Parameter optimization in S-system models.

BACKGROUND: The inverse problem of identifying the topology of biological networks from their time series responses is a cornerstone challenge in systems biology. We tackle this challenge here through the parameterization of S-system models. It was previously shown that parameter identification can be performed as an optimization based on the decoupling of the differential S-system equations, which results in a set of algebraic equations. RESULTS: A novel parameterization solution is proposed for the identification of S-system models from time series when no information about the network topology is known. The method is based on eigenvector optimization of a matrix formed from multiple regression equations of the linearized decoupled S-system. Furthermore, the algorithm is extended to the optimization of network topologies with constraints on metabolites and fluxes. These constraints rejoin the system in cases where it had been fragmented by decoupling. We demonstrate with synthetic time series why the algorithm can be expected to converge in most cases. CONCLUSION: A procedure was developed that facilitates automated reverse engineering tasks for biological networks using S-systems. The proposed method of eigenvector optimization constitutes an advancement over S-system parameter identification from time series using a recent method called Alternating Regression. The proposed method overcomes convergence issues encountered in alternate regression by identifying nonlinear constraints that restrict the search space to computationally feasible solutions. Because the parameter identification is still performed for each metabolite separately, the modularity and linear time characteristics of the alternating regression method are preserved. Simulation studies illustrate how the proposed algorithm identifies the correct network topology out of a collection of models which all fit the dynamical time series essentially equally well.
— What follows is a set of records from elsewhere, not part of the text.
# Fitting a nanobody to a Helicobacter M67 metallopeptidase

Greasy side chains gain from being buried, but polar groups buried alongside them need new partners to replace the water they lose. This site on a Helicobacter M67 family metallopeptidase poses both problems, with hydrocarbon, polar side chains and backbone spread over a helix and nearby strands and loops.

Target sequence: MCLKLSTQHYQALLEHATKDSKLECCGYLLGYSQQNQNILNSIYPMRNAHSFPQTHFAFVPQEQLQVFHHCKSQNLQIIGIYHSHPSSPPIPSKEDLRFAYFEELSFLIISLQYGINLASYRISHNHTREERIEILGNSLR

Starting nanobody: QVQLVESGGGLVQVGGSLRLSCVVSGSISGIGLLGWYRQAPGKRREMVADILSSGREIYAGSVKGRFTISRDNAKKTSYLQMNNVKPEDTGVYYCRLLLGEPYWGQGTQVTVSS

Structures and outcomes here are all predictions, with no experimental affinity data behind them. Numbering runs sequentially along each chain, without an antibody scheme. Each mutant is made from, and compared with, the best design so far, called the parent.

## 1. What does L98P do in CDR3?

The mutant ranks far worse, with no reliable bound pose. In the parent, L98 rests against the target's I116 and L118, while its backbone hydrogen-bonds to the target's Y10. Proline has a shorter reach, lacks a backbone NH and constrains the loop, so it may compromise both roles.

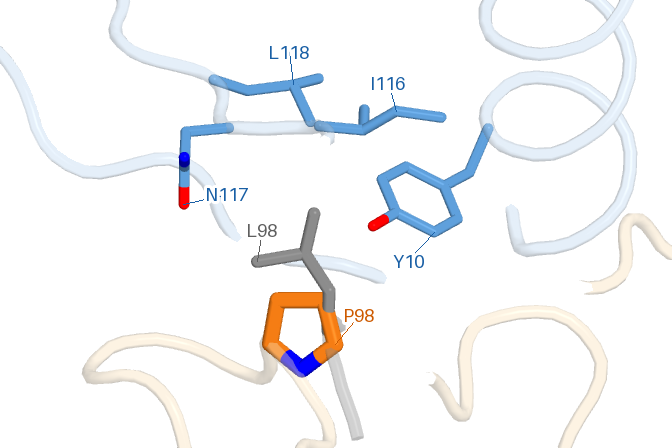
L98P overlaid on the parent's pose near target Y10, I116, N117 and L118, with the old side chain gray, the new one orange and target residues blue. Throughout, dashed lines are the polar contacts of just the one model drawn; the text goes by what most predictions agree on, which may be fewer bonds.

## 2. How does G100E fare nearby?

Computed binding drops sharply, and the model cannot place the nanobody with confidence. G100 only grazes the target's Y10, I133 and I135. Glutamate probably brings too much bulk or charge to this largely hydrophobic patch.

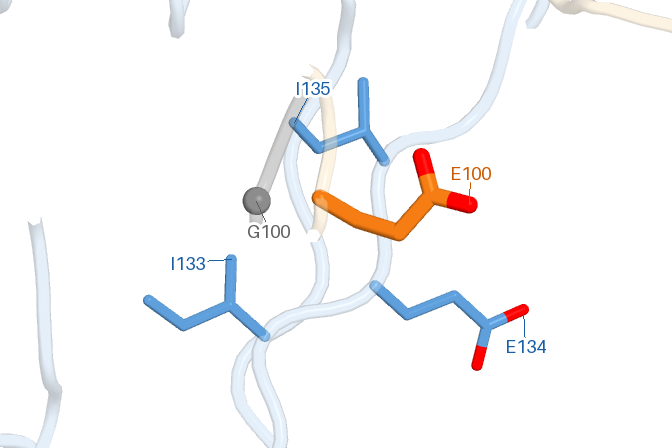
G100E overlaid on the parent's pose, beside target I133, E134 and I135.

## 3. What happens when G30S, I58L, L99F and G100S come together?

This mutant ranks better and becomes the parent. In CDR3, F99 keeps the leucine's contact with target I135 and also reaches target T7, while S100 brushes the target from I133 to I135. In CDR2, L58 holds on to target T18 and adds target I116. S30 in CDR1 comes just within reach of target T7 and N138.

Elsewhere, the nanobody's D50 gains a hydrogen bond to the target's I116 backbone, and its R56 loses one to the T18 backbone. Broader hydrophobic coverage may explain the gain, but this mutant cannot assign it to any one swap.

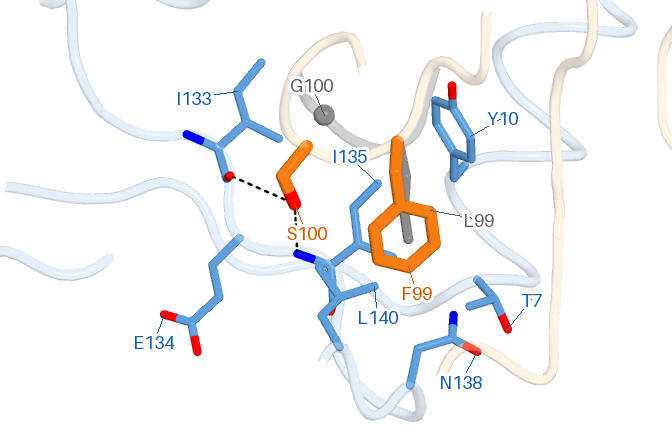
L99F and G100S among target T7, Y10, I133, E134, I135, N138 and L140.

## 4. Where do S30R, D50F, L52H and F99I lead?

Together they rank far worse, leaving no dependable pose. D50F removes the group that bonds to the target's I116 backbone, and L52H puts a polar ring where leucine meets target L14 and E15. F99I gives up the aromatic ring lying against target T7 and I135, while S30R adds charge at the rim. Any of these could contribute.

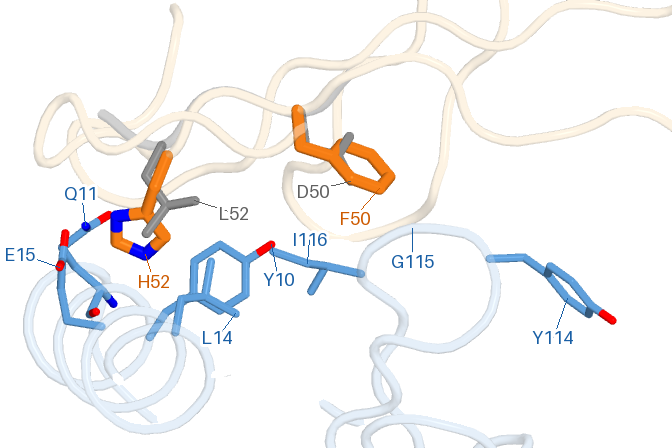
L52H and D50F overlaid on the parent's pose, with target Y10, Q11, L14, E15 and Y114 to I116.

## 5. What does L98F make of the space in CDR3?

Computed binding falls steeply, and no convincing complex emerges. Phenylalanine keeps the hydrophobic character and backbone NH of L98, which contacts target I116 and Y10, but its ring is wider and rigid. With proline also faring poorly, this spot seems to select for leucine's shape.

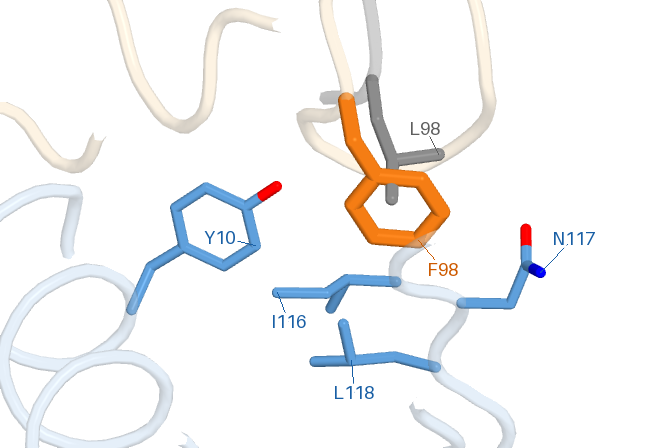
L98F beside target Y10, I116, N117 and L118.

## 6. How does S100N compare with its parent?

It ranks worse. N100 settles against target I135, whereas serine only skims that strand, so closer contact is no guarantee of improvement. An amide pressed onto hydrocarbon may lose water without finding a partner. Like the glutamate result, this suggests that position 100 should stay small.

Automated smoother for the numerical decoupling of dynamics models.

BACKGROUND: Structure identification of dynamic models for complex biological systems is the cornerstone of their reverse engineering. Biochemical Systems Theory (BST) offers a particularly convenient solution because its parameters are kinetic-order coefficients which directly identify the topology of the underlying network of processes. We have previously proposed a numerical decoupling procedure that allows the identification of multivariate dynamic models of complex biological processes. While described here within the context of BST, this procedure has a general applicability to signal extraction. Our original implementation relied on artificial neural networks (ANN), which caused slight, undesirable bias during the smoothing of the time courses. As an alternative, we propose here an adaptation of the Whittaker's smoother and demonstrate its role within a robust, fully automated structure identification procedure. RESULTS: In this report we propose a robust, fully automated solution for signal extraction from time series, which is the prerequisite for the efficient reverse engineering of biological systems models. The Whittaker's smoother is reformulated within the context of information theory and extended by the development of adaptive signal segmentation to account for heterogeneous noise structures. The resulting procedure can be used on arbitrary time series with a nonstationary noise process; it is illustrated here with metabolic profiles obtained from in-vivo NMR experiments. The smoothed solution that is free of parametric bias permits differentiation, which is crucial for the numerical decoupling of systems of differential equations. CONCLUSION: The method is applicable in signal extraction from time series with nonstationary noise structure and can be applied in the numerical decoupling of system of differential equations into algebraic equations, and thus constitutes a rather general tool for the reverse engineering of mechanistic model descriptions from multivariate experimental time series.